Словно заметив, что она противится его настойчивости, он добавил уже совершенно другим тоном:
— Я жду. Скажите же мне, пожалуйста.
Долее противиться ему было невозможно.
— «Мадонна в храме», — проговорила Темпера.
Даже не глядя на него, она почувствовала, что он улыбнулся.
— Я мог бы и сам догадаться. Это моя любимая картина, ее я купил сам. В отцовской коллекции ее не было.
— В ней… есть что-то особенное, — пролепетала Темпера.
— Верно, — согласился герцог. — Этого не выразить словами, но оно есть, и мы оба это чувствуем.
— Наверно, такие мастера, как ван Эйк, писали то, что видели не глазами… но сердцем.

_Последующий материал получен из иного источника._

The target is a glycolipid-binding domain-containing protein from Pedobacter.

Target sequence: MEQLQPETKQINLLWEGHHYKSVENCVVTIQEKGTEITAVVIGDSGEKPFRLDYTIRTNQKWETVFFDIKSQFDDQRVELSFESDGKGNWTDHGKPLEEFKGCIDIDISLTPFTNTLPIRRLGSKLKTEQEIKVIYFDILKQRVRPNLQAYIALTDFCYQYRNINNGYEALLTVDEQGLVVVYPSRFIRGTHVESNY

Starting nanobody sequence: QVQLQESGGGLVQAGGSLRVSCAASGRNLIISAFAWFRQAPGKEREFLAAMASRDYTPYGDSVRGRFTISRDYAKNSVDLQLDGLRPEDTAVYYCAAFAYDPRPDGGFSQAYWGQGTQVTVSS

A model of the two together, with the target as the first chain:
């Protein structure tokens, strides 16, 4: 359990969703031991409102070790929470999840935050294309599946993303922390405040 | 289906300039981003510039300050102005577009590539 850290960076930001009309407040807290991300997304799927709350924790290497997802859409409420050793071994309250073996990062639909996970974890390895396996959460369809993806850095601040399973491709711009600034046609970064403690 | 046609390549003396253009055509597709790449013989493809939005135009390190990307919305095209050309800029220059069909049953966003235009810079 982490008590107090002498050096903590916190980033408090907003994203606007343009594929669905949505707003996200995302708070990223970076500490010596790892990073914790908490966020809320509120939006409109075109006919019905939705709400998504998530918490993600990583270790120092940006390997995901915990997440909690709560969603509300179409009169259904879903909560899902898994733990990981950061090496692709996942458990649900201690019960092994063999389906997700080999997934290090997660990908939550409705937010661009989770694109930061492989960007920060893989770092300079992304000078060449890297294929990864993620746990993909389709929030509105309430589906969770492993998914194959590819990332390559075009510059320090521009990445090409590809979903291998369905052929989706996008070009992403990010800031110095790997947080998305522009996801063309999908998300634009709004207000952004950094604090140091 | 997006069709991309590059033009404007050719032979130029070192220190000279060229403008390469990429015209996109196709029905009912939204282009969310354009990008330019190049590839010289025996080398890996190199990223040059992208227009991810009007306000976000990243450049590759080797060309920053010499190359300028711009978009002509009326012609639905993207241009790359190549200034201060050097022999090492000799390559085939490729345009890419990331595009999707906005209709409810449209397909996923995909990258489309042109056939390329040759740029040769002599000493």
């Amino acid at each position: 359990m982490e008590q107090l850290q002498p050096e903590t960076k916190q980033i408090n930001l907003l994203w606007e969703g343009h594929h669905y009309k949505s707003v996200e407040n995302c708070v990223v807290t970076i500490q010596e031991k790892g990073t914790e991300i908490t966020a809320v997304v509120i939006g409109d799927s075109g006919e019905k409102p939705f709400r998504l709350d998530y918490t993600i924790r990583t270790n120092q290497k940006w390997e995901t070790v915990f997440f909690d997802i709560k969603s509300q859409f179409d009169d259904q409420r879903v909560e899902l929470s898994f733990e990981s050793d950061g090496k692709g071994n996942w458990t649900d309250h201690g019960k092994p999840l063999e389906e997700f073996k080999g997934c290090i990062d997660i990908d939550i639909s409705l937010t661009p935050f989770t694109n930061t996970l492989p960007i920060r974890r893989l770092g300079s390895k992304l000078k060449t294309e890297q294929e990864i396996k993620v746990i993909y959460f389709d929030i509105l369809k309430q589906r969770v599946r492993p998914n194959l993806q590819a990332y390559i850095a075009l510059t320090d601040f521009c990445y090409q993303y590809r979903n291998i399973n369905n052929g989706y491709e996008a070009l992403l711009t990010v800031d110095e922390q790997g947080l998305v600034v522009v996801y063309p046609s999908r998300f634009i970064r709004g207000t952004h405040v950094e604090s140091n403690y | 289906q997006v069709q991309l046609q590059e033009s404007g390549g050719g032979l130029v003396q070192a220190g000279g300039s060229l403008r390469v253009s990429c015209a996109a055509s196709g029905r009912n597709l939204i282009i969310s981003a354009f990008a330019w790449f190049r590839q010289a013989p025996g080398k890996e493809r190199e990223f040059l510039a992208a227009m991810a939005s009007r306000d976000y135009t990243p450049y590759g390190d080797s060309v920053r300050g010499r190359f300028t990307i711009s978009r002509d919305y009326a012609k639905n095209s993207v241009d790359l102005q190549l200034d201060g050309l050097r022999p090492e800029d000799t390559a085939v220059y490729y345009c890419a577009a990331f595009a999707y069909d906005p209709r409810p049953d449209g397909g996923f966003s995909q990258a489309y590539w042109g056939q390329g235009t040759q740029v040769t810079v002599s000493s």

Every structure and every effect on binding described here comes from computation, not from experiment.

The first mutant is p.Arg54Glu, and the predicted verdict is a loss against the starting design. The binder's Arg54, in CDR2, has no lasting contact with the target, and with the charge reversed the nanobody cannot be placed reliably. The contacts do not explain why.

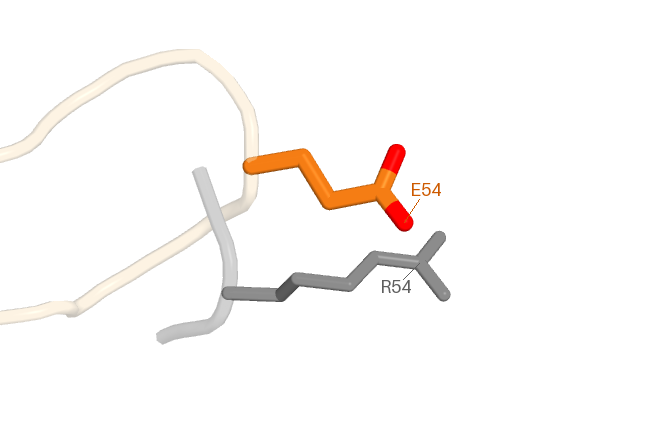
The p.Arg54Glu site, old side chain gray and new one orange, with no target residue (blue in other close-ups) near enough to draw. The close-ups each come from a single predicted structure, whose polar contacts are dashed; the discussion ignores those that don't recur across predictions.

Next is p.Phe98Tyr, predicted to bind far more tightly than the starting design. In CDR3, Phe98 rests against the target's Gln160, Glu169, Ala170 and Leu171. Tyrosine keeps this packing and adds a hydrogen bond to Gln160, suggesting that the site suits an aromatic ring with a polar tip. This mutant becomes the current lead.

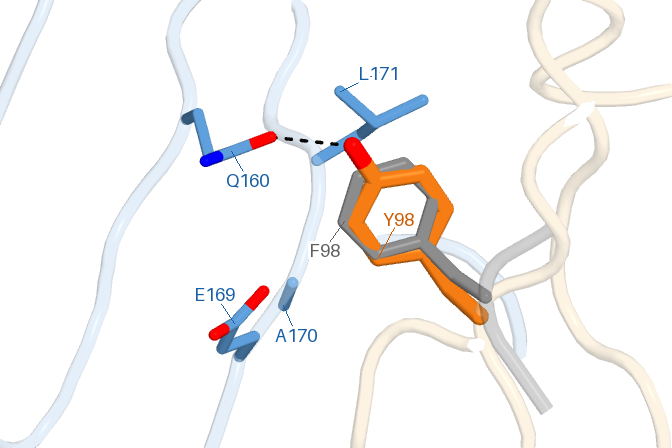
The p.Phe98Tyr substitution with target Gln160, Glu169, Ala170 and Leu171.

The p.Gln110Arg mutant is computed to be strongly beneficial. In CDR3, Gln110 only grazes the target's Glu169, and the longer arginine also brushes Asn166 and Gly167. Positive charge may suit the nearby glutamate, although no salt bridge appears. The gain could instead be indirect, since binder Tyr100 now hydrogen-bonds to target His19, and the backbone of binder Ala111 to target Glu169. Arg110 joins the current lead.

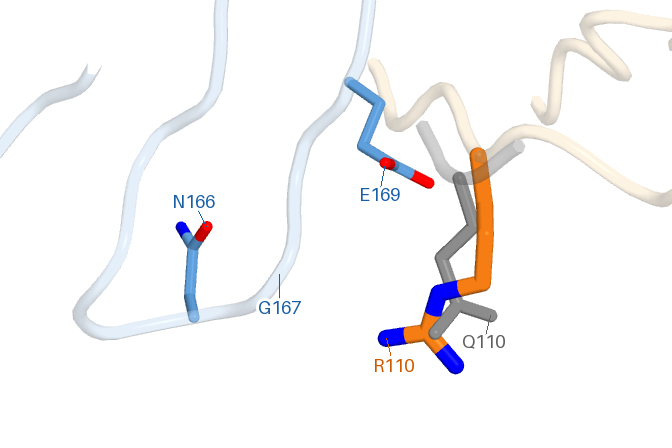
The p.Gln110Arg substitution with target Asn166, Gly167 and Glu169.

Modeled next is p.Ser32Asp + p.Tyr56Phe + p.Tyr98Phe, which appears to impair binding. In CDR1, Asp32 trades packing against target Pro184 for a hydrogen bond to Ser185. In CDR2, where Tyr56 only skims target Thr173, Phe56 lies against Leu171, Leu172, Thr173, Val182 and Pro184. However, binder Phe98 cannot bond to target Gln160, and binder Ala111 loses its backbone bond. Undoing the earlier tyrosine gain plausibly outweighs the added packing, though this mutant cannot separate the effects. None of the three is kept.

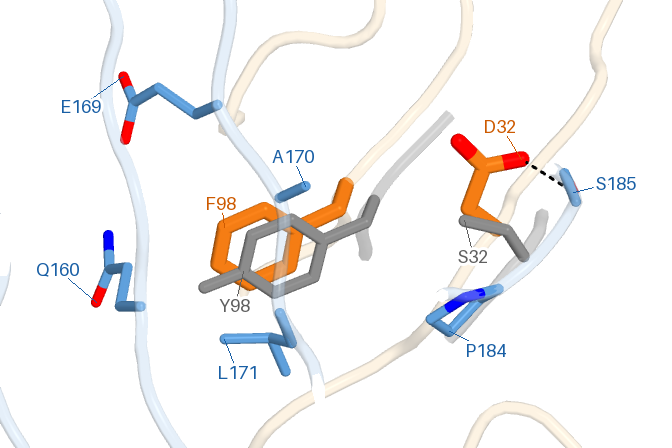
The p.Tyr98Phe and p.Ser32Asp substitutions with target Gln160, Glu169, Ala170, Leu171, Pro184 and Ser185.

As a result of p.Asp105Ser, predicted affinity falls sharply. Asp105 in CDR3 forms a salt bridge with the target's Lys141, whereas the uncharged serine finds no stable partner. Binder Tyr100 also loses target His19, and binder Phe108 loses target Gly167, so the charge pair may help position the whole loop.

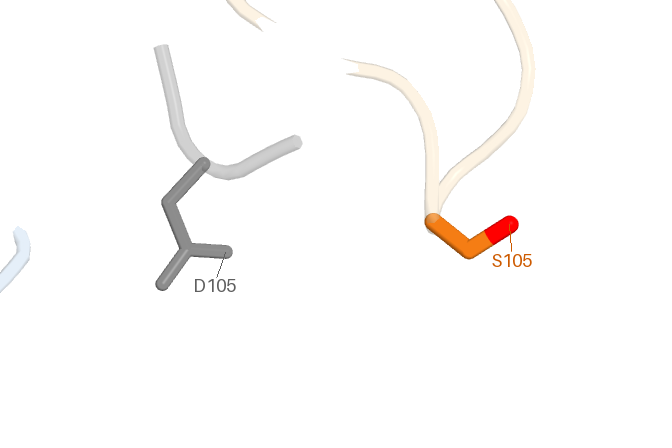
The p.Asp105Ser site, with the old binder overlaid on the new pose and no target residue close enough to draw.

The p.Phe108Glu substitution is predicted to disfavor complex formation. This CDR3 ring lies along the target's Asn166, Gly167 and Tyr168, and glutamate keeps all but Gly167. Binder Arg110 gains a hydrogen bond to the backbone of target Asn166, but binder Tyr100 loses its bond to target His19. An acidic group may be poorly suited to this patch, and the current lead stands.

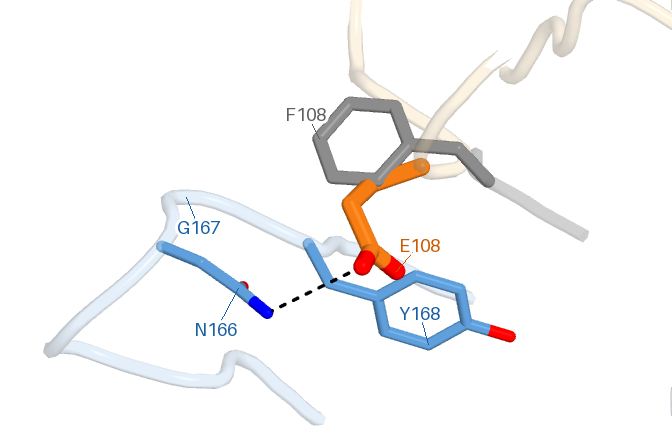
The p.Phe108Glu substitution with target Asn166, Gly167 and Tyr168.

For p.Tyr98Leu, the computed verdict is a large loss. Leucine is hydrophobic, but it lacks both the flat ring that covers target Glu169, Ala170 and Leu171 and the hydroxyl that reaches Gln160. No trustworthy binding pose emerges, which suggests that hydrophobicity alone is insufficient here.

Темпера и сама не знала, зачем пытается выразить то, что герцог уже определил как невыразимое.
Она повернулась к нему и увидела, что он ближе к ней, чем она предполагала, и в лунном свете она смогла разглядеть его лицо.
Он смотрел ей в глаза, и у нее возникло такое чувство, будто он смотрит ей в сердце и их души ведут между собой разговор.
Молчание длилось долго.
Почти что с физическим усилием она поднялась со скамьи и пробормотала:
— Мне… мне надо идти… ваша светлость. Благодарю вас за вашу доброту, но… уже становится поздно.

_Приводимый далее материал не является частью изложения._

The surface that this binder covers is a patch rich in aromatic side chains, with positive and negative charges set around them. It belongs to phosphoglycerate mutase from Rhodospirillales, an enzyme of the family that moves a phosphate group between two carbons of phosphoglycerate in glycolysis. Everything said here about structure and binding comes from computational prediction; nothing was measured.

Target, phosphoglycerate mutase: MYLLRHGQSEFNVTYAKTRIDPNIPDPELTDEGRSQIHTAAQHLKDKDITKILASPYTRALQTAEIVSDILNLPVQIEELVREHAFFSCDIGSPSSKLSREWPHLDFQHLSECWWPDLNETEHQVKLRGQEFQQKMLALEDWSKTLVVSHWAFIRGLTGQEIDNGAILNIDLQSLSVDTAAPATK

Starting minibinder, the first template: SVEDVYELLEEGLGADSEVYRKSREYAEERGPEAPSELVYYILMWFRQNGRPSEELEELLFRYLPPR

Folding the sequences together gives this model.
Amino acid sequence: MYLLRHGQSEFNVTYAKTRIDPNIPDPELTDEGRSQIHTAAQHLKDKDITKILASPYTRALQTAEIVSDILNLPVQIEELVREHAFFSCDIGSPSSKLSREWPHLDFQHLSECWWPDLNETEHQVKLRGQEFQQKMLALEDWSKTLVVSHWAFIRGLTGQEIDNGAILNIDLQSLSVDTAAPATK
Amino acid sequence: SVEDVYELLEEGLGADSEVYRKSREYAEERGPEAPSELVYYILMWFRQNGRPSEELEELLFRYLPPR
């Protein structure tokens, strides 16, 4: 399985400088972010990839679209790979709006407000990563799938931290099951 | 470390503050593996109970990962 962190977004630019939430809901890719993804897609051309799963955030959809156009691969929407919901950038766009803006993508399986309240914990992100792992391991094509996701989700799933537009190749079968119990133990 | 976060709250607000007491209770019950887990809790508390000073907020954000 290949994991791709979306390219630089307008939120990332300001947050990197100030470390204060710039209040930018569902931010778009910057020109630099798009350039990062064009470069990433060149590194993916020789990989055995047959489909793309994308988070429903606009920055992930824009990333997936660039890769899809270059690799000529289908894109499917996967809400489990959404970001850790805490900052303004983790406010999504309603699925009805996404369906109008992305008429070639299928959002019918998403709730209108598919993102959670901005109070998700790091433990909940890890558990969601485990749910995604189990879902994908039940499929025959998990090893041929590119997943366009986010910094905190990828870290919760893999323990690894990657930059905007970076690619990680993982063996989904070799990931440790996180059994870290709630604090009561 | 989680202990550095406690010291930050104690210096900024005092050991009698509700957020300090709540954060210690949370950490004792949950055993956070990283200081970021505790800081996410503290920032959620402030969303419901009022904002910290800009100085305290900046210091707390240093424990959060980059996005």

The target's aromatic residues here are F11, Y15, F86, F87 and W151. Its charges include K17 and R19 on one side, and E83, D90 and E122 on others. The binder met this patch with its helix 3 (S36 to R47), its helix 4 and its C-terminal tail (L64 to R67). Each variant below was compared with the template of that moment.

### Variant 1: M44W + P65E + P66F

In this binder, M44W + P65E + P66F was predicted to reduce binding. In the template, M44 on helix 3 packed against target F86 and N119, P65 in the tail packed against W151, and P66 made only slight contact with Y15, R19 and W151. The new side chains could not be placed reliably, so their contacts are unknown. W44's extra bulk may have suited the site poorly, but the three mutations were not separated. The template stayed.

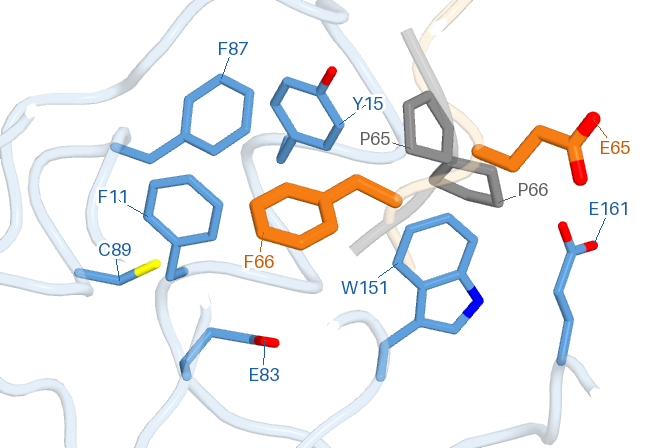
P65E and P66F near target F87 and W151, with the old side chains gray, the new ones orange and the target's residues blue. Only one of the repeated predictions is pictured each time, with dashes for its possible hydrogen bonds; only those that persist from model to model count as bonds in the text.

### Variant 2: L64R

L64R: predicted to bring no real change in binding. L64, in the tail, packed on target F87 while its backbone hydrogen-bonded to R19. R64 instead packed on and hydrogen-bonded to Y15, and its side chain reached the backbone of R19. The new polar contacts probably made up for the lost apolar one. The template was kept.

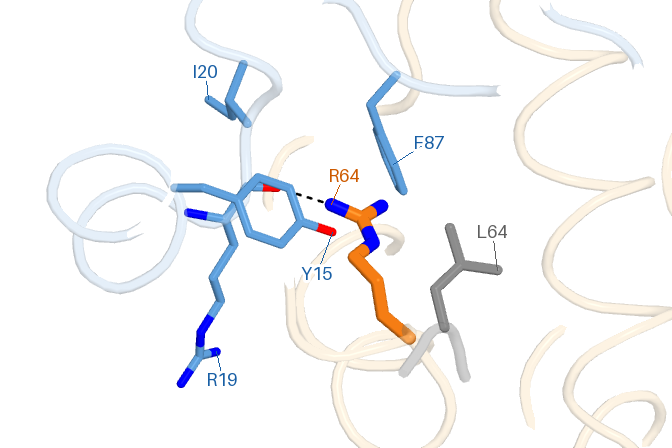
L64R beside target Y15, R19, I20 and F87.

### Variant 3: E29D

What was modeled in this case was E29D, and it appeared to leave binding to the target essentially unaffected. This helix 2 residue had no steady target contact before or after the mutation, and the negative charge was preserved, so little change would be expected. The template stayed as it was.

— Не настолько поздно, чтобы возвращаться из игорного рая.
В его голосе прозвучало явное презрение, и Темпера поняла, что он действительно ненавидит рулетку. И виновато подумала, что ей следовало предупредить мачеху, чтобы та сделала вид, что игра ей наскучила.
Мачеха должна была вернуться вместе с ним, это ясно. Уже второй раз он ускользает от нее, когда она остается в казино.
— О чем вы думаете? — спросил герцог.
Он медленно поднялся, и ей показалось, что он возвышается над ней.
— Я… мне… мне трудно облечь мои мысли в слова, ваша светлость.
— И не нужно. И благодарить меня не нужно. Лунный свет и море принадлежат всем, кто может их понимать.
Темпера почувствовала, как все ее существо отозвалось на эти слова, и было кое-что — эта его близость и внезапная мысль, что они — мужчина и женщина — рядом и одни.
Широко раскрытыми потемневшими глазами она взглянула ему в лицо.
И потом, потому что ей страстно хотелось остаться и она понимала, что он тоже этого хочет, поспешно ушла.
Быстро спустилась по ступенькам и прошла по зеленому туннелю, куда серебристыми лучами проникал лунный свет.
А потом она побежала, словно охваченная внезапной паникой, по направлению к безопасному приюту — замку, залитому луной.
Глава 4
Только когда Темпера помогла мачехе раздеться и лечь и сидела у себя в комнате одна в темноте, она смогла мысленно вернуться к тому, что сказала герцогу в их беседе при лунном свете.